Es mag so um die zwei Jahre her sein, als ich mit einem Ehepaar und seiner Familie die Goldene Hochzeit im Rahmen einer kleinen Andacht begehen durfte. An jenem Tag war das Jubelpaar guter Dinge und genoss dankbar sein Fest. Vor Kurzem nun traf ich die beiden wieder, als sie gerade ein Teelicht in der Kapelle neben meiner Klause angezündet hatten. Dieses Mal sahen sie traurig aus. Darauf angesprochen, meinte der Mann: „Na ja, ich habe in den kommenden Tagen eine große Untersuchung vor mir und weiß nicht, wie sie ausgehen wird.“ Seine Frau ergänzte: „Das ist gerade keine leichte Zeit für uns beide. Aber vor über 50 Jahren haben wir uns unsere gegenseitige Liebe versprochen und die umfasst eben auch die Unterstützung und den Beistand bei gesundheitlichen Problemen. Das ist jetzt der Fall. Da müssen wir durch. Aber Gott ist ja auch noch da!“
Über solch ein Glaubenszeugnis konnte ich nur staunen. Unabhängig von den widrigen Umständen erinnerte sich das Paar ganz konkret an das, was sie einst in der hohen Zeit ihrer Liebe, der Hochzeit eben, einander zugesagt hatten: „Ich will dich lieben, achten und ehren alle Tage meines Lebens, in guten und in schlechten Zeiten, in Gesundheit und Krankheit. Bis dass der Tod uns scheidet.“
Ähnlich klingt das bei Gott, der seinem Volk immer wieder die Treue zugesagt hat: „Mit ewiger Liebe habe ich dich geliebt, darum habe ich dir die Treue bewahrt“, heißt es beispielsweise beim Propheten Jeremia im Alten Testament. Wenn wir in den kommenden Wochen Weihnachten feiern, dann dürfen wir bedenken, dass diese Zusage Gottes gleichsam Hand und Fuß bekommen hat – im unfassbaren Geheimnis der Menschwerdung Gottes.

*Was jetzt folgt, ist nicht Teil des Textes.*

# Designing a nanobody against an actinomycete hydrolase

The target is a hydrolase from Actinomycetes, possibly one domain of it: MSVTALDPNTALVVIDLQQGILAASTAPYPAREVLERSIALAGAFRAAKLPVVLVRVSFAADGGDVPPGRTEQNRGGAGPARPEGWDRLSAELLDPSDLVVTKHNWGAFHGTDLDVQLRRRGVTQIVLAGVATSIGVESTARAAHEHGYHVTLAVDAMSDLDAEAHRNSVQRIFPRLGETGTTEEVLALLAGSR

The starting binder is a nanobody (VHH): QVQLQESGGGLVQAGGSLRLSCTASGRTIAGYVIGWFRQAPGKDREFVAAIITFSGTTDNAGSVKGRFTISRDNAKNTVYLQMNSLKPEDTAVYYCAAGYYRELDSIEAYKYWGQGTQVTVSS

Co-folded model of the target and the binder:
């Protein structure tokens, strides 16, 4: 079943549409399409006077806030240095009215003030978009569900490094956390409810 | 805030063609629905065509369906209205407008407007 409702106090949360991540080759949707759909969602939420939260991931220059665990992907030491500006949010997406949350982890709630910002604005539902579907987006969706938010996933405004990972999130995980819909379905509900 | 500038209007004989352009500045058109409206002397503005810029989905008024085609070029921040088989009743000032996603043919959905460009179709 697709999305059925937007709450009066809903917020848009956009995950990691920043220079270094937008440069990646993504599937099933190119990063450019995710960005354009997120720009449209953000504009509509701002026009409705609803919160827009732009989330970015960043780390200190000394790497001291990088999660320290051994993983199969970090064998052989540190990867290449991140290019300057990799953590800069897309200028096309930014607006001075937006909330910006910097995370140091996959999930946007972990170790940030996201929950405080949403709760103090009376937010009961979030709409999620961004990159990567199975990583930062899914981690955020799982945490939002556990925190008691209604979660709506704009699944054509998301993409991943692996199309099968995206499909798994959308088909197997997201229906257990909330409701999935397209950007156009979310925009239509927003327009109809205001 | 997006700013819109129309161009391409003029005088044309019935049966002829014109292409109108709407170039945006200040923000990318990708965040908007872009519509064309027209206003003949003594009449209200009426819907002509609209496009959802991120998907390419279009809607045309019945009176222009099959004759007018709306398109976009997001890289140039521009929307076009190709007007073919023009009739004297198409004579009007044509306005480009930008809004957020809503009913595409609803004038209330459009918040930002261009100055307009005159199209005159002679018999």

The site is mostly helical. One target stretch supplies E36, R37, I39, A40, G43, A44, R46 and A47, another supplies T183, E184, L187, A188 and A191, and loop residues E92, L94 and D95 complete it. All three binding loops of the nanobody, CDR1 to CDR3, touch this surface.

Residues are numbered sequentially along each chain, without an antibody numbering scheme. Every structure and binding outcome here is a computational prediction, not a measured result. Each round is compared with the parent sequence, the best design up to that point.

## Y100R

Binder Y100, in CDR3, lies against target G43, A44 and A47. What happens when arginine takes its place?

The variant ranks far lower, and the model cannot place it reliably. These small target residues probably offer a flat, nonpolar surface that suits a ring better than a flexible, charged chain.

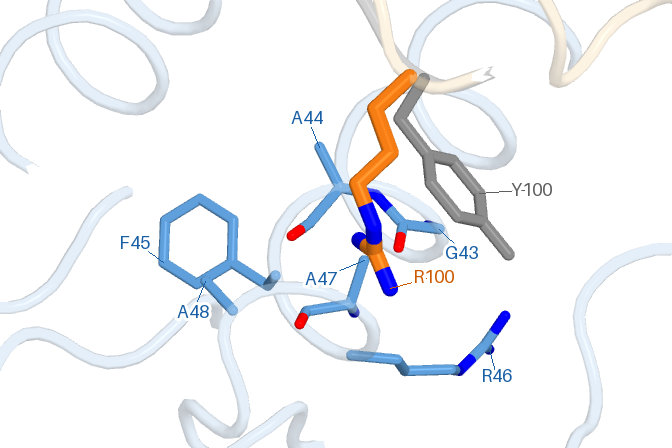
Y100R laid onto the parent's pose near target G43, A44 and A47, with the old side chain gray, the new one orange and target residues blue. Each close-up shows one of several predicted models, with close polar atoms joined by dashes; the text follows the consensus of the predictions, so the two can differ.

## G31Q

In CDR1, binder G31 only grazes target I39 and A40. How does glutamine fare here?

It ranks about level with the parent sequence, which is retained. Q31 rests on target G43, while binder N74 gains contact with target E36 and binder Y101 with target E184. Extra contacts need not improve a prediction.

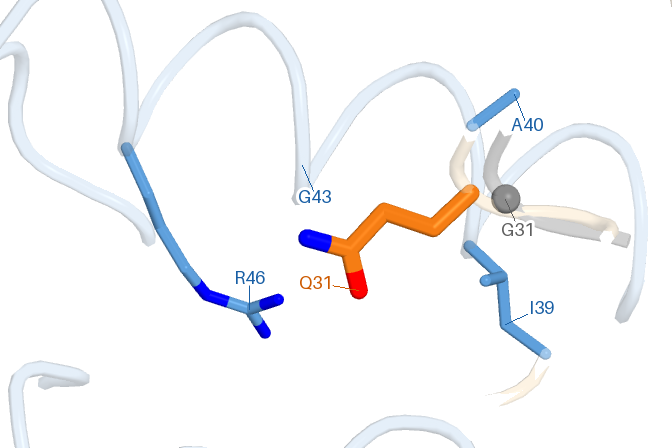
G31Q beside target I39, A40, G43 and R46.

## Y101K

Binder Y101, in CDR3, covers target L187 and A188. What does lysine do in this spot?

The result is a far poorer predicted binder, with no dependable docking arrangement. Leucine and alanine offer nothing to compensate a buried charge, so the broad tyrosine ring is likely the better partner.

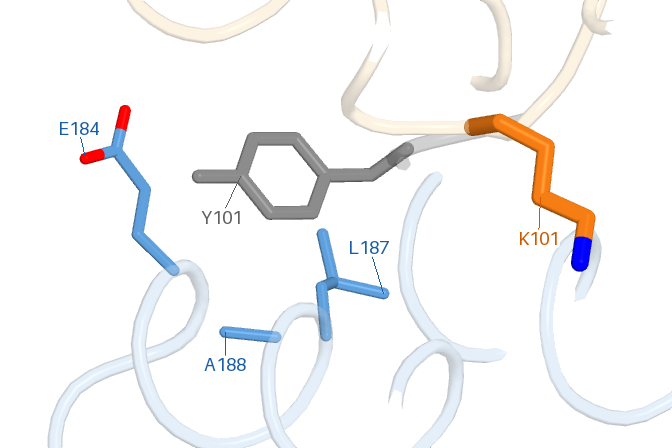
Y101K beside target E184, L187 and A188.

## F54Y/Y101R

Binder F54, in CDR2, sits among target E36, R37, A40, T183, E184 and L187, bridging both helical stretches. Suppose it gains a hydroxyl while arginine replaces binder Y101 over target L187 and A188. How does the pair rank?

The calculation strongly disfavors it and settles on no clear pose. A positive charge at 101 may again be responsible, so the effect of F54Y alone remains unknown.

„Der Sohn Gottes ist Mensch geworden, damit wir vergöttlicht werden.“ Dieser kühne Satz stammt nicht, wie man vielleicht vermuten könnte, aus einer modernen Predigt oder einer spirituellen Überhöhung. Vielmehr geht er auf Athanasius von Alexandria zurück, der im 4. Jahrhundert lebte und zu den ganz großen Theologen der Kirchengeschichte zählt. Natürlich will Athanasius nicht damit sagen, dass wir zu allmächtigen Göttern werden, sondern dass Gott uns in seiner Treue so nahekommt, dass er uns Anteil an seinem göttlichen Leben schenkt – an seiner Liebe, seiner Gnade, seiner Ewigkeit. Diese Botschaft sprengt tatsächlich unsere Vorstellungskraft. Doch sie ist das Zentrum des Evangeliums. Wenn Gott selbst ein Mensch wird, dann zeigt er uns, wie kostbar für ihn das Menschsein ist – unser eigenes Leben eingeschlossen. An Weihnachten sagt uns Gott gleichsam das zu, was sich das Ehepaar vor über 50 Jahren versprochen hat:
„Ich (Gott) will dich (Mensch) lieben, achten und ehren alle Tage … in guten und in schlechten Zeiten, in Gesundheit und Krankheit.“
Weihnachten feiern bedeutet für mich daher nicht, bei der Bewunderung der Krippe stehen zu bleiben. Gottes Menschwerdung will meine Antwort, die darin liegen könnte, mein Leben in das Licht dieser göttlichen Liebe zu stellen und sie mit anderen zu teilen – an guten wie an schweren Tagen des Lebens.